Arts & Entertainment
Michigan Court Upholds Benefits for State Employees
Schuette Fails For Now Using Marriage Amendment Argument
By Crystal A. Proxmire
Originally printed 1/10/2013 (Issue 2102 - Between The Lines News)
LANSING - The Michigan Court of Appeals, in a 2-1 ruling, has upheld the rights of unionized state employees to have medical benefits extend to one non-married, non-related household companion as part of their employment benefits. In a decision published Jan. 8, the court affirmed the right of UAW 6000 to keep benefits that were negotiated into their contracts. The court said it's not the place of courts to second-guess the wisdom of state action.
Republican Attorney General Bill Schuette's office brought the lawsuit against the UAW because it offered benefits that he said conflicted with the Michigan Marriage Amendment passed in 2004, which prohibits recognizing any "agreement" other than "the union of one man and one woman in marriage" as "a marriage or similar union for any purpose." The Attorney General asserted that offering medical benefits to anyone other than a spouse is a violation of this Amendment and therefore unconstitutional.
Ray Holman, Legislative Liaison for UAW Local 6000 said that he is "really happy with the ruling," and that he hopes the Attorney General's office does not appeal further. "We bargained fair and square with Gov. Granholm's administration. They (Schuette) didn't like our contract and they thought they could come in an overturn it. But our collective bargaining rights have been preserved."
UAW Local 6000 represents over 22,000 employees in all 17 branches of State Government. "We're the largest state employee union," Holman said. "The Civil Service Commission approved this...I don't see why the Attorney General is spending money fighting this. He said it was for financial concerns, but it did not cost much money to implement. Only a very few take advantage of it. But it's important because when you talk about state workers, you're talking skilled employees - doctors, lawyers, people in the prison system. Quite a bit of this work requires advanced degrees. And if you want to attract the best people we need to have benefits that fit people's needs."
A previous case had prohibited benefits to same-sex partners because that benefit wording specifically compared same-sex partners to spouses. The UAW 6000 package did not make that comparison. It did not mention sex or gender at all, simply providing that the employee could share benefits with another adult who is not a blood relative as long as that employee is not married.
The appeals court noted in their Jan. 8 decision that "an employee could share benefits with a same-sex boyfriend or girlfriend, but the same employee could also share those benefits with an opposite-sex boyfriend or girlfriend, or with a nonromantic best friend, or a mere housemate. We would not think it impossible, or even unlikely, that any two people of any sex might share a friendship close enough to give rise to a shared domicile and a desire to share health care benefits. Considering the present state of the economy and prevalence of shared housing for reasons that may involve simple economics, we think it unreasonable to predict same-sex domestic partnerships to necessarily be the most benefitted group under this policy."

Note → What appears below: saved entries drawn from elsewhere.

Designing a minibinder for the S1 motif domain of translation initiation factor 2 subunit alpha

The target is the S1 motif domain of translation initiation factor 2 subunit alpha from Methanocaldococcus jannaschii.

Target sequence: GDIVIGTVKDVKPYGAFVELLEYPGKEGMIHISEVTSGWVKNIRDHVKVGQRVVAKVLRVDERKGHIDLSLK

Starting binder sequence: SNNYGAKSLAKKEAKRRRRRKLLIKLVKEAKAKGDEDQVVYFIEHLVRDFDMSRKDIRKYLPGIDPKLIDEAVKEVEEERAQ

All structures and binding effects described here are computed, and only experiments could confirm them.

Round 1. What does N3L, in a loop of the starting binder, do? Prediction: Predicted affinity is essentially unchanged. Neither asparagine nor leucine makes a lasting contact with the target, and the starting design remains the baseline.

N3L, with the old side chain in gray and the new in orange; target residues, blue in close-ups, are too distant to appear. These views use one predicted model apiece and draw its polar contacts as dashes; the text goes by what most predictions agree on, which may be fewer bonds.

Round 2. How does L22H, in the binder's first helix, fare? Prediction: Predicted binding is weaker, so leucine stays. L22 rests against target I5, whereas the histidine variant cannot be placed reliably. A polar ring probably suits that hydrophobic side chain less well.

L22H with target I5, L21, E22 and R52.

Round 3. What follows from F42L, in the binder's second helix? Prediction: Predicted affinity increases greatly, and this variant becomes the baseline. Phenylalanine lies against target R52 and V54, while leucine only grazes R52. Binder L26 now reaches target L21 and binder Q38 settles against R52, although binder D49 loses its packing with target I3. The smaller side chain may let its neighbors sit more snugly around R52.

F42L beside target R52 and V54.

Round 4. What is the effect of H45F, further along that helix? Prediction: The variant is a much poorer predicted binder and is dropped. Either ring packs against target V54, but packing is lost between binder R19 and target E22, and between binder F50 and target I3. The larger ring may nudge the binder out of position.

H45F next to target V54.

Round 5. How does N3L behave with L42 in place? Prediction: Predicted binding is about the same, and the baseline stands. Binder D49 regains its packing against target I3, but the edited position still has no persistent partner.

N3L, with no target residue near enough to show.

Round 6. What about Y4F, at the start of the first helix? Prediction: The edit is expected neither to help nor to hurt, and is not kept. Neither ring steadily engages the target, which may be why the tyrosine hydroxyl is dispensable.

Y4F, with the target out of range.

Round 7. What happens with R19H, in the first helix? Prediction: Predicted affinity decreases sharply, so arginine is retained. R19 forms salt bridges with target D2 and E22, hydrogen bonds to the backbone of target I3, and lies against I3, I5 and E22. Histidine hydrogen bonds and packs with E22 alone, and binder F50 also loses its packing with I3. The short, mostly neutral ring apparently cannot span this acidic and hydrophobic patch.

The Attorney General's office also argued that the policy violates the Equal Protection Clause of the Constitution by discriminating against married people. They argued that since only an unmarried worker could share their benefits, it violated the rights of the married workers. The Appellate Court dismissed this claim, pointing out that that defendants had to "draw the line" somewhere in allowing benefits.
The Attorney General could still appeal to the Michigan Supreme Court. With a majority of conservative Justices, there is still a possibility that these benefits could be removed. But for now, the benefits continue. Schuette's office has not yet responded to request for comment on the case.